Maria Bethânia, a menina de Oyá, vai virar apresentadora…de um programa de poesias. A estreia é no mês que vem, no canal por assinatura Arte 1, operado pelo Grupo Bandeirantes de Comunicação. Logo no début, Bethânia gravou com o cantor, compositor e escritor brasileiro Jorge Mautner (o pai da diretora global Amora) e o diplomata, poeta, ensaísta, memorialista e historiador brasileiro, membro da Academia Brasileira de Letras e atual orador do Instituto Histórico e Geográfico Brasileiro, Alberto da Costa e Silva. O teor da conversa? A obra do poeta baiano Castro Alves, falecido em 1871.

Maria Bethânia, Chico Buarque e Wander Melo Miranda em uma das gravações (Foto: Divulgação)
Nos outros três capítulos dessa temporada inaugural, Bethânia gravou com o irmão, Caetano Veloso, para falar da obra da ucraniana Clarice Lispector – aliás…eles, juntos, interpretaram “O Nome da Cidade” (aquela do “Ôôôôôôô ê boi! ê bus!”). Na lista de convidados da cantora também estiveram Chico Buarque (eles falaram sobre o trabalho do poeta João Cabral de Melo Neto), o pesquisador e diretor da Editora UFMG Wander Melo Miranda e o compositor Paulo César Pinheiro. Cada programa terá meia hora de duração.

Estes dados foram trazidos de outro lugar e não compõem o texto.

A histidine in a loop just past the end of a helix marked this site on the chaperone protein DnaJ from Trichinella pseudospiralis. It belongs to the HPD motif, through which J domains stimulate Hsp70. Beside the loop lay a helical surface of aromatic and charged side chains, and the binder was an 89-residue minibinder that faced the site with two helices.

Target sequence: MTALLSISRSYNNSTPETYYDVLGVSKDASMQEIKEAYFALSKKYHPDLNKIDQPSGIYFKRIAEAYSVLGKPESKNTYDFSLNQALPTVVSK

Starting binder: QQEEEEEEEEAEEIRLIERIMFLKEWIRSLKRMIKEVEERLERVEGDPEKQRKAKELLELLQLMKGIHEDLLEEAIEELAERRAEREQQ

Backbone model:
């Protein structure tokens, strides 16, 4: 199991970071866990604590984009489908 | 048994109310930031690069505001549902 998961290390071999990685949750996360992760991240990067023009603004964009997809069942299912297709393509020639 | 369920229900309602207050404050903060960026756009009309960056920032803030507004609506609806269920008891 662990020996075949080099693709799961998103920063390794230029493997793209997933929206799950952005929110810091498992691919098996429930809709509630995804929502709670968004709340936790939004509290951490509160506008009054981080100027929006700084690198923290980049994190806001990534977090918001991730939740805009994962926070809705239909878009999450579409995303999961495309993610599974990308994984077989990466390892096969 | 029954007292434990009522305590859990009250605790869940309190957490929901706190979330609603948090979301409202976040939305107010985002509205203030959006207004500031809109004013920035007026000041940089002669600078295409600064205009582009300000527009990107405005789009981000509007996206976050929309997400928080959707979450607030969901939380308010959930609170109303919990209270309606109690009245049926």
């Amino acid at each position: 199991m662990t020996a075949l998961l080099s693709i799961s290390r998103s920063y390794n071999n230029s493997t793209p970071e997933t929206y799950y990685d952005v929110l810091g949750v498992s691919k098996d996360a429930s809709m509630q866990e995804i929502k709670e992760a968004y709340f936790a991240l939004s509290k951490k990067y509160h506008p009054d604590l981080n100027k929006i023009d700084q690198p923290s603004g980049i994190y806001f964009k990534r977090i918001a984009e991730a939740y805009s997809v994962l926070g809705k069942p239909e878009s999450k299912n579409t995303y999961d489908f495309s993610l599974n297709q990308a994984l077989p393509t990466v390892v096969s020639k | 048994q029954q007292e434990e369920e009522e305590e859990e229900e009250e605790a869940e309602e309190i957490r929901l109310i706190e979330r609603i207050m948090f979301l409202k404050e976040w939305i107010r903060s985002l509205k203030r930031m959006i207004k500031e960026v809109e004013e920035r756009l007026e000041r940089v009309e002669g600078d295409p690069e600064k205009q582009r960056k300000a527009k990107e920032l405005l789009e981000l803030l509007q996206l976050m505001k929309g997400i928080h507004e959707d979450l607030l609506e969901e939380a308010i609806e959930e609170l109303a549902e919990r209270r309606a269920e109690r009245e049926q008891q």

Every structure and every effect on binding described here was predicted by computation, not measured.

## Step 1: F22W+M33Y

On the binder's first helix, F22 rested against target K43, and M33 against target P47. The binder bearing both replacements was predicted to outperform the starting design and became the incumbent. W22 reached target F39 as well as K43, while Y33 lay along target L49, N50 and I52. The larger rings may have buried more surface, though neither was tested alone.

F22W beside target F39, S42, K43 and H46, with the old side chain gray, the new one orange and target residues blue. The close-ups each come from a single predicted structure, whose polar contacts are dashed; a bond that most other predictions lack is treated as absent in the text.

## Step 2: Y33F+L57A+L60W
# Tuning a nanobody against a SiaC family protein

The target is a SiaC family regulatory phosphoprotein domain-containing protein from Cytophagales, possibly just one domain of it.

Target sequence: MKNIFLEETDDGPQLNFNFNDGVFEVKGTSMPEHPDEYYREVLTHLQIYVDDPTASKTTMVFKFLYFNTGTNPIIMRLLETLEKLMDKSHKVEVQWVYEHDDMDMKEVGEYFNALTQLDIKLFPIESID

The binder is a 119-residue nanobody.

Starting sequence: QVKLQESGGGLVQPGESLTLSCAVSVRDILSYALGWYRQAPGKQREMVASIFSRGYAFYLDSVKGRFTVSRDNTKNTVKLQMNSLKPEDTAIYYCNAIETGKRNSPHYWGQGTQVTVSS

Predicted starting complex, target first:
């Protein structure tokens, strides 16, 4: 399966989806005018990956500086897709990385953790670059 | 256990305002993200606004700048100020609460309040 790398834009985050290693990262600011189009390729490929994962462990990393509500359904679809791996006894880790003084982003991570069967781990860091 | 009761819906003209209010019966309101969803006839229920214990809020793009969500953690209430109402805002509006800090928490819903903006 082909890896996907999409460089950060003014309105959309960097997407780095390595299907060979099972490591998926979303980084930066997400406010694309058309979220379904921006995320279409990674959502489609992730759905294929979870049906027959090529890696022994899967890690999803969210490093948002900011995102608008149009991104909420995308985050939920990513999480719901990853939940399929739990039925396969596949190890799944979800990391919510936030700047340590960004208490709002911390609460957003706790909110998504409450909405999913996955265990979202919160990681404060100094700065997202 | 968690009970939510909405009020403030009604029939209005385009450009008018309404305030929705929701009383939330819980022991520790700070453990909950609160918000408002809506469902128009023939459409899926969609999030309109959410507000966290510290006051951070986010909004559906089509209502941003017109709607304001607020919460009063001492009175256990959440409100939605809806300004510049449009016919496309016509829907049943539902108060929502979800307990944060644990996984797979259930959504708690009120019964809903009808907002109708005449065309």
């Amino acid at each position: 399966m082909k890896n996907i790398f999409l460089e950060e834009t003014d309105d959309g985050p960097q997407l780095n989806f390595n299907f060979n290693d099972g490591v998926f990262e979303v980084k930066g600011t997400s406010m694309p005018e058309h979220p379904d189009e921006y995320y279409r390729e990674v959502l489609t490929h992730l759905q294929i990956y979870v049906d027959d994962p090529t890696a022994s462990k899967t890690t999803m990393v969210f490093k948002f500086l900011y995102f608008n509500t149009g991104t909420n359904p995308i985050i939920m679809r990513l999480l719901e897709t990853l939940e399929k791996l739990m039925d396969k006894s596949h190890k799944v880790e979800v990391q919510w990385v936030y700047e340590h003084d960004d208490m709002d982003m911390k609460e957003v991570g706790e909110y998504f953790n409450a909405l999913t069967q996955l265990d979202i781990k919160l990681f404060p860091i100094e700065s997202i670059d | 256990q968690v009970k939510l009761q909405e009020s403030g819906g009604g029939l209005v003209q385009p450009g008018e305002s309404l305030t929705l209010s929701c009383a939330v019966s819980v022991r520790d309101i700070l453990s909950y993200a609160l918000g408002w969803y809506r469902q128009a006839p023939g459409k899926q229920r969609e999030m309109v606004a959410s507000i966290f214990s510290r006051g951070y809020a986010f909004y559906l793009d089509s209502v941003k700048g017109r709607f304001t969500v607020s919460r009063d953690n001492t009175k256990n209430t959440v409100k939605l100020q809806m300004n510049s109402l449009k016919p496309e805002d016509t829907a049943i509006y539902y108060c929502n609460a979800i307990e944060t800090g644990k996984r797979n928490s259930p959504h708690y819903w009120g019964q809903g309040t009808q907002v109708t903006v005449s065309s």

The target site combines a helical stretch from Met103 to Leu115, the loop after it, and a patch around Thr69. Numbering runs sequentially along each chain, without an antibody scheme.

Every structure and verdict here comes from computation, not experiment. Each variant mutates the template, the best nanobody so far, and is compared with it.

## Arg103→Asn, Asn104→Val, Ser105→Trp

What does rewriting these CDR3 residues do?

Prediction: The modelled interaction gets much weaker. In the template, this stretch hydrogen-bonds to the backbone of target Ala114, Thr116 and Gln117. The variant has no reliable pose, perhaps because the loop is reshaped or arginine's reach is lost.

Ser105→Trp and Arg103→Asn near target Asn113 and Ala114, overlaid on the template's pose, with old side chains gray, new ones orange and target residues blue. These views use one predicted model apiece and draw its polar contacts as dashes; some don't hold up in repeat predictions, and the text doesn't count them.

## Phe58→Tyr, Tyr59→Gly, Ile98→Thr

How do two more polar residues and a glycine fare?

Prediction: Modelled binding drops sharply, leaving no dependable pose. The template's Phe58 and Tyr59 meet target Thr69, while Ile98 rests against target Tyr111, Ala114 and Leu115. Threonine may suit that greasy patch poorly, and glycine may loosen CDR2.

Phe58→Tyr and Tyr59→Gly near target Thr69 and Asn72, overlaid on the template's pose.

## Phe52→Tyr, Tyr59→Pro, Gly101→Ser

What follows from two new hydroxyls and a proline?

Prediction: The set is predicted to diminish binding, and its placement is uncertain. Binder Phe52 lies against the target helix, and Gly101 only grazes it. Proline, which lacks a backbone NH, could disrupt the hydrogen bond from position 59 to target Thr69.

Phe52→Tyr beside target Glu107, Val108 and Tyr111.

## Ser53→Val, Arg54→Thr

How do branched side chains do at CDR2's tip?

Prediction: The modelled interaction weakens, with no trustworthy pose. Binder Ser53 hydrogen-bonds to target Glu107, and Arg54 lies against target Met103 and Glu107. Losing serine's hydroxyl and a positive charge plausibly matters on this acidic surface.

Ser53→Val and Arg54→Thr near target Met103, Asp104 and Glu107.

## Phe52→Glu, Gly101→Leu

Em entrevista ao próprio Arte 1, Bethânia disse: “Quase que é um desaforo uma pessoa subir no palco pra dizer poesia hoje. Tudo o que é suave, doce, fica um pouco jogado de lado. A poesia é o auge da doçura, da delicadeza, é como eu sinto. E acho que tem pouco tempo pra ela. Porque é da vida mesmo, do tempo, do movimento do mundo, da rapidez, fica tudo corrido. A poesia não pode correr, tem que ter tempo pra sentir, pra dizer, pra ouvir. Tem um motivo pra escolher, tem que ter tudo isso”. O programa tem os dedos da produtora Cine Group e foi todo gravado no Rio com direção geral de Mônica Monteiro.